Sun Valley Floral Farms was forced to lay off half of its workforce Monday, after the Immigration and Customs Enforcement (ICE) notified them that 283 employees are not eligible to work in the United States due to incorrect employment numbers.
According to a story published Tuesday in The Times Standard, ICE officials had reviewed the company's employment records about seven months ago, when the company was asked to provide I-9 tax forms. But the company had not heard from them since; until last week.
"From a personal perspective, I am devastated by this development," Lane DeVries, Sun Valley Group CEO, said to SAF via email. "These were dedicated, hard-working people who have very much become part of the Sun Valley family over the years, and they will be greatly missed."
"Countless people have asked how they can help; the best way to support our company is to continue to count on our dedicated team to provide our customers with excellent service and high quality flowers that have become the Sun Valley standard," DeVries explained.
DeVries says he's confident the company will carry on. "Our organization is remarkably strong, and we will make the best of a bad situation," he says. "The remaining Sun Valley team members are dedicated to producing beautiful, premium-quality flowers that have come to not only represent Sun Valley itself, but their own hard work and commitment to growing the finest cut flowers in the world."
From an industry perspective, DeVries says the action could happen to "any number of businesses throughout America" and drives home the need for immigration reform.
"The current immigration policy is a threat to the sustainability of the California cut flower industry and to dozens of other sectors across the country," DeVries says. "We must address this issue and find common ground for the economic health of our industry, our state and our country."

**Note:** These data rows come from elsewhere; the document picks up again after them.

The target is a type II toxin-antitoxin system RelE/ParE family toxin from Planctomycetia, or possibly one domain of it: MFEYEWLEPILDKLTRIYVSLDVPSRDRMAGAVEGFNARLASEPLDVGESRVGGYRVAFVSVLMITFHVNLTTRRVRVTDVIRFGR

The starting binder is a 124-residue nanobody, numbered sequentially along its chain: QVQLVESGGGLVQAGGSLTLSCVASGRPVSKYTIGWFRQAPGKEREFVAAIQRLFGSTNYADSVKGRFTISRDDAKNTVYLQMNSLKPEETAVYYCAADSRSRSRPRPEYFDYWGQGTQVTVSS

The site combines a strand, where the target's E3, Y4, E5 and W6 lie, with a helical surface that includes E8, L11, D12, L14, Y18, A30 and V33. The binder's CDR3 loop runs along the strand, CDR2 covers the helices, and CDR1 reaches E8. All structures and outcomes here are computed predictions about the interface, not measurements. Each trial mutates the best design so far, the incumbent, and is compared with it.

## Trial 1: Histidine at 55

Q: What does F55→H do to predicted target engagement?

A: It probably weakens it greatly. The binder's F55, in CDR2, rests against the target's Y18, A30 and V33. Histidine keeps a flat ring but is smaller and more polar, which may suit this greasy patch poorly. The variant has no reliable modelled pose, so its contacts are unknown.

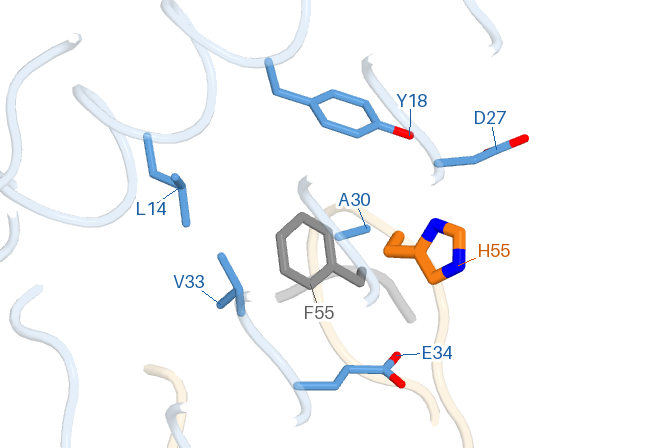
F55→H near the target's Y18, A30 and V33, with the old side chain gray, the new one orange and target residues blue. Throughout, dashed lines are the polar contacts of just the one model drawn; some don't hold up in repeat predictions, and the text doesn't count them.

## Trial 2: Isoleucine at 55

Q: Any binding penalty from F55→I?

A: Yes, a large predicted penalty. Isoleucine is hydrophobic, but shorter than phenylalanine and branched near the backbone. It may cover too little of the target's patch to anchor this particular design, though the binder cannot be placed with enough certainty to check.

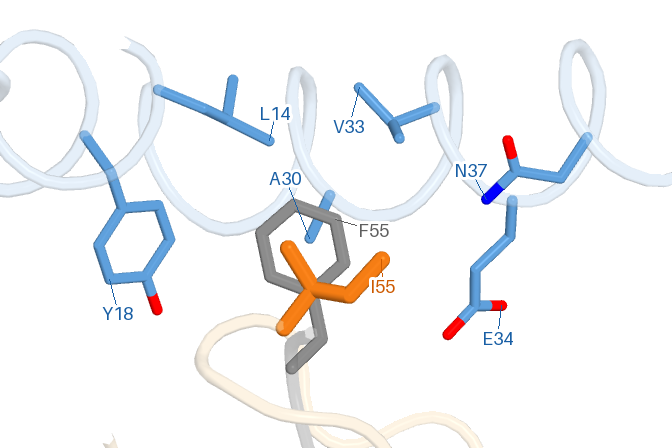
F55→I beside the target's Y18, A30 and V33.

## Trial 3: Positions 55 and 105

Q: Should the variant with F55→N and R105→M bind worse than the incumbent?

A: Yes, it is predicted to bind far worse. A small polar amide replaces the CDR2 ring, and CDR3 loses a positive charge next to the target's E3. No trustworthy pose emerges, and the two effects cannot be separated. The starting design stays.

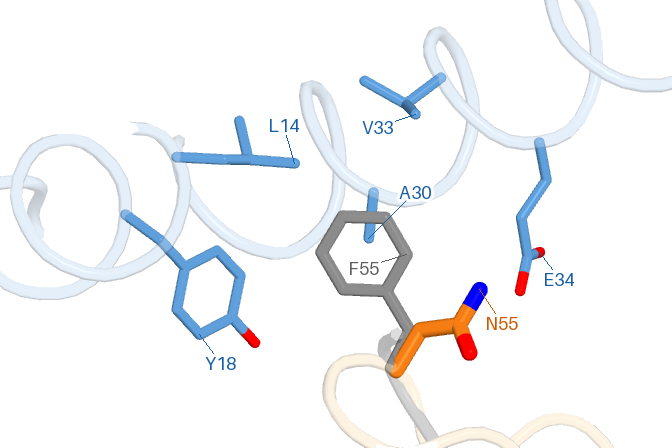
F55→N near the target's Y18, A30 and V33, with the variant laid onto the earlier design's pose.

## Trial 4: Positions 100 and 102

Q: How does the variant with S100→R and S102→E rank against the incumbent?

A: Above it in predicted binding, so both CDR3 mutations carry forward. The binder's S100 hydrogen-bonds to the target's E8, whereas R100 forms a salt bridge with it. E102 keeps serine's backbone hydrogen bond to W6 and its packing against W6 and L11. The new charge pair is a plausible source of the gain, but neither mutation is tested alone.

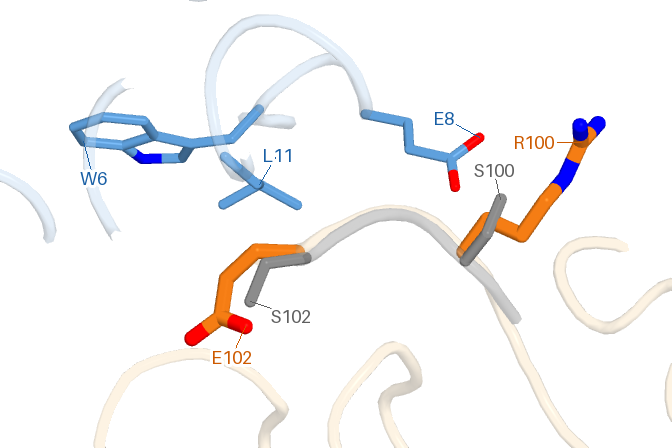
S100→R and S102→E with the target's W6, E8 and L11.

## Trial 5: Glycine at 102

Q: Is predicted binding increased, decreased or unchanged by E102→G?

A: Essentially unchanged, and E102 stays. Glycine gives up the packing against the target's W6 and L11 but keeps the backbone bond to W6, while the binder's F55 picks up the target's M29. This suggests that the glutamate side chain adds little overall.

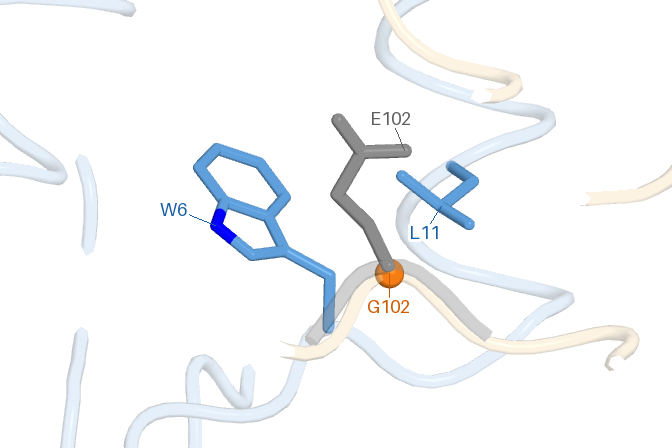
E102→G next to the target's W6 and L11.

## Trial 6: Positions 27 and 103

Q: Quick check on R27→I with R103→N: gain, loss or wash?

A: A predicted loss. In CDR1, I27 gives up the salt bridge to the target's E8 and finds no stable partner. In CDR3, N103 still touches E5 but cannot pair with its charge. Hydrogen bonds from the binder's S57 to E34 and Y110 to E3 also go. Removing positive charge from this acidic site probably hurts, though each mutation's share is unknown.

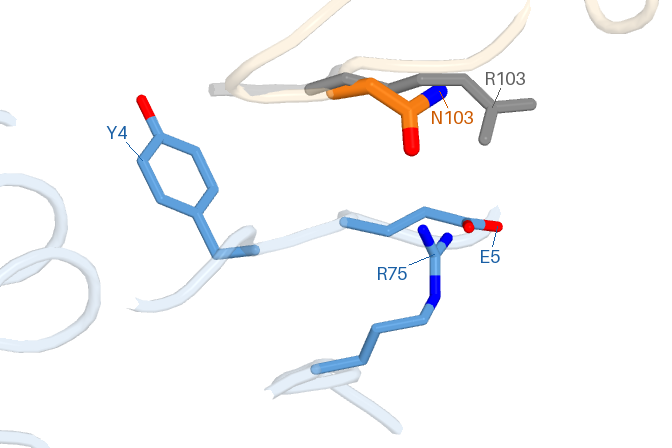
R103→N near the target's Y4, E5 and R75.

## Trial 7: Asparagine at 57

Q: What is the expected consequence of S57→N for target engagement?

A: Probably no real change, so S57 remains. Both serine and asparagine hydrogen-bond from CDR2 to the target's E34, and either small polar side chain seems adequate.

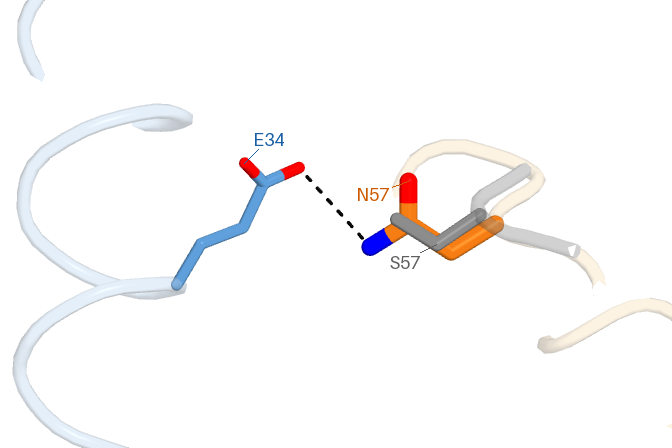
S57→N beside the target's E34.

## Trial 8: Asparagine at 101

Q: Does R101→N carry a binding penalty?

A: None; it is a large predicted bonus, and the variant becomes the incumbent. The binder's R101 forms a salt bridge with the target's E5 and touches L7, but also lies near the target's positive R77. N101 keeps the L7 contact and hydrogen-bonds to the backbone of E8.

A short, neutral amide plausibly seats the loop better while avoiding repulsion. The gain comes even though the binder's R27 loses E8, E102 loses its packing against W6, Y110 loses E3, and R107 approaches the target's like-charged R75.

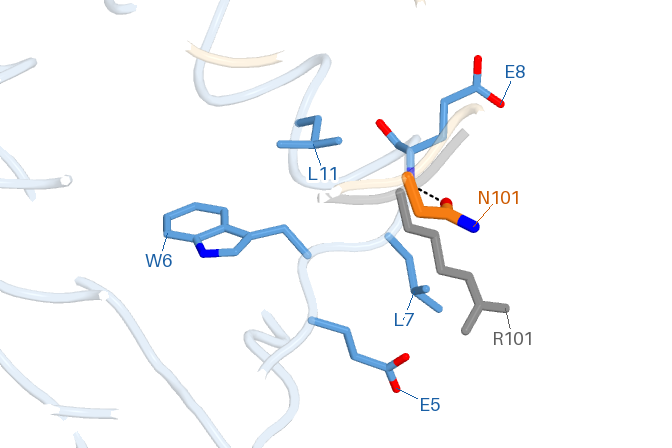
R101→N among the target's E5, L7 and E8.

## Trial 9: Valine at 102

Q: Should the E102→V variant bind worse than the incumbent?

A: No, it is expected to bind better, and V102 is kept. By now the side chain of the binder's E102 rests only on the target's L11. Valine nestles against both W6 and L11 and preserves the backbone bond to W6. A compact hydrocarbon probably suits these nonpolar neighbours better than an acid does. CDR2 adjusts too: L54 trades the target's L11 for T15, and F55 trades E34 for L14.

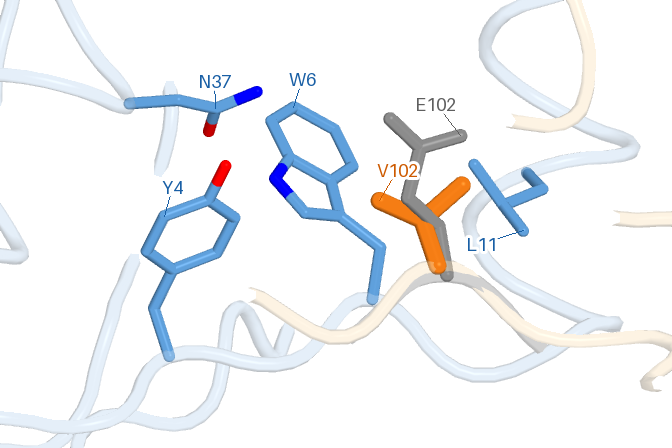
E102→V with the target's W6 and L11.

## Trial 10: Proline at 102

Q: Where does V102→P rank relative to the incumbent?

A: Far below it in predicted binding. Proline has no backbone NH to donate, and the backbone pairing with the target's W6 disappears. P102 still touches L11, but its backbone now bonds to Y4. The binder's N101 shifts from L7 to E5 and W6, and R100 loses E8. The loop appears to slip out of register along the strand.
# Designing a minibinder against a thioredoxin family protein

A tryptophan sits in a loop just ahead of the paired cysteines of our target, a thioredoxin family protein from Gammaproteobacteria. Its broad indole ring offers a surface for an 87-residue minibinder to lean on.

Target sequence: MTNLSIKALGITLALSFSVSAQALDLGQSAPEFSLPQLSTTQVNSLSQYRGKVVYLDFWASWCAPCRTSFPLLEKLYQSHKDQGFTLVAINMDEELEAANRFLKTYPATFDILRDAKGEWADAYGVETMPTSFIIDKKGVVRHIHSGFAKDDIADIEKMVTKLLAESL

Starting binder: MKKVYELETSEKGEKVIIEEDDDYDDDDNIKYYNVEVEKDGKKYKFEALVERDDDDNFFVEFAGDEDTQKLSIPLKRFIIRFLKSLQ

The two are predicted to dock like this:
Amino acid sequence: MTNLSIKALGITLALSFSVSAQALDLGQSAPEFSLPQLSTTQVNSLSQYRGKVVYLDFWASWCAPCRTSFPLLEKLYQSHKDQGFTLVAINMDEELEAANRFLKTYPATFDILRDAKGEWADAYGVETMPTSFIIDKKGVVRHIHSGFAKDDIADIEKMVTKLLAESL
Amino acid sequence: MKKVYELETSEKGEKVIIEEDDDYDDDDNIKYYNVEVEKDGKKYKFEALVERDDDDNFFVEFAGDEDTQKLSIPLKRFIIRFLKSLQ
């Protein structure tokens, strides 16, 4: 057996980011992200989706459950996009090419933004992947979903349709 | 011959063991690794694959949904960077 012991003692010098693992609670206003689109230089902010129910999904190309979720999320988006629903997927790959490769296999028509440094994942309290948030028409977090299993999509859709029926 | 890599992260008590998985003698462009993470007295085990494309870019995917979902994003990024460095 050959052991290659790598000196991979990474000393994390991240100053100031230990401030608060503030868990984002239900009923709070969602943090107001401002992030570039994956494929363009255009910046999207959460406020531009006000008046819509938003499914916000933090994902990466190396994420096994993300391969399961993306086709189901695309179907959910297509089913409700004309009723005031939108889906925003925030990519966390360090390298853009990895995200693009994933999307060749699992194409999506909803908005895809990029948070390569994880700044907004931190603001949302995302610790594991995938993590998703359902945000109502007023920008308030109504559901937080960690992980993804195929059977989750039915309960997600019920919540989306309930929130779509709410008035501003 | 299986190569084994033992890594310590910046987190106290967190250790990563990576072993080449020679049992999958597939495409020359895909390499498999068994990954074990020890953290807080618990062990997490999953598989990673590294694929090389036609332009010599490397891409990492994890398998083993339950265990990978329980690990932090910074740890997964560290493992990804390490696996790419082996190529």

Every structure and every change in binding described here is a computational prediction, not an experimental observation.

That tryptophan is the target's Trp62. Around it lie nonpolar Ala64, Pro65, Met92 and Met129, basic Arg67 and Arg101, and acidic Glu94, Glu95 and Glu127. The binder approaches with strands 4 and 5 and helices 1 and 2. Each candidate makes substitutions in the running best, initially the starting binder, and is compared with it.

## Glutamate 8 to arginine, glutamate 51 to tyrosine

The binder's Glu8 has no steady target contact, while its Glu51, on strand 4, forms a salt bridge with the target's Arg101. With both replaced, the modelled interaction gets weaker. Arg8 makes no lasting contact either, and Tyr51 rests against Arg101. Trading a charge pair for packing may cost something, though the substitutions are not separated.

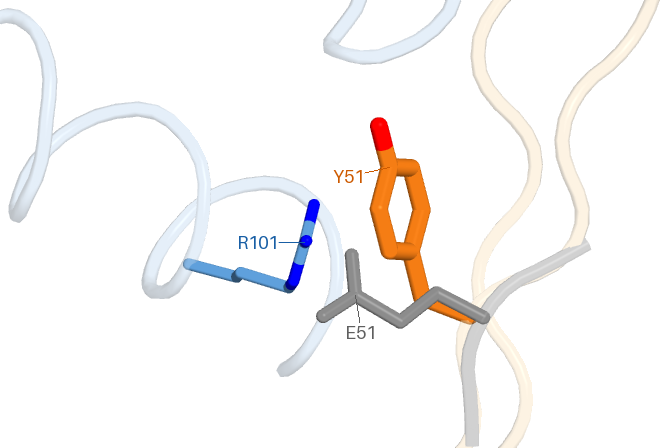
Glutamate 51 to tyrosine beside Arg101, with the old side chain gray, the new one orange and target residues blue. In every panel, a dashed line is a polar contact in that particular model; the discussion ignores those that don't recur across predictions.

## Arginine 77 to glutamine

SAF has supported comprehensive immigration reform for many years, but Congress has yet to agree on a solution. "What happened at Sun Valley is a direct consequence of congressional inaction," said SAF's senior director of government relations Jeanne Ramsay. "SAF agrees with enforcing existing laws, but will continue to support reform that addresses the urgent and very real needs of business owners in the floral industry."
DeVries says he will likewise continue to support the immigration reform effort, and he encourages California growers to support the efforts of the California Cut Flower Commission and SAF "as they aggressively address this issue with fairness, diplomacy and results-oriented urgency in our nation's Capitol and in Sacramento."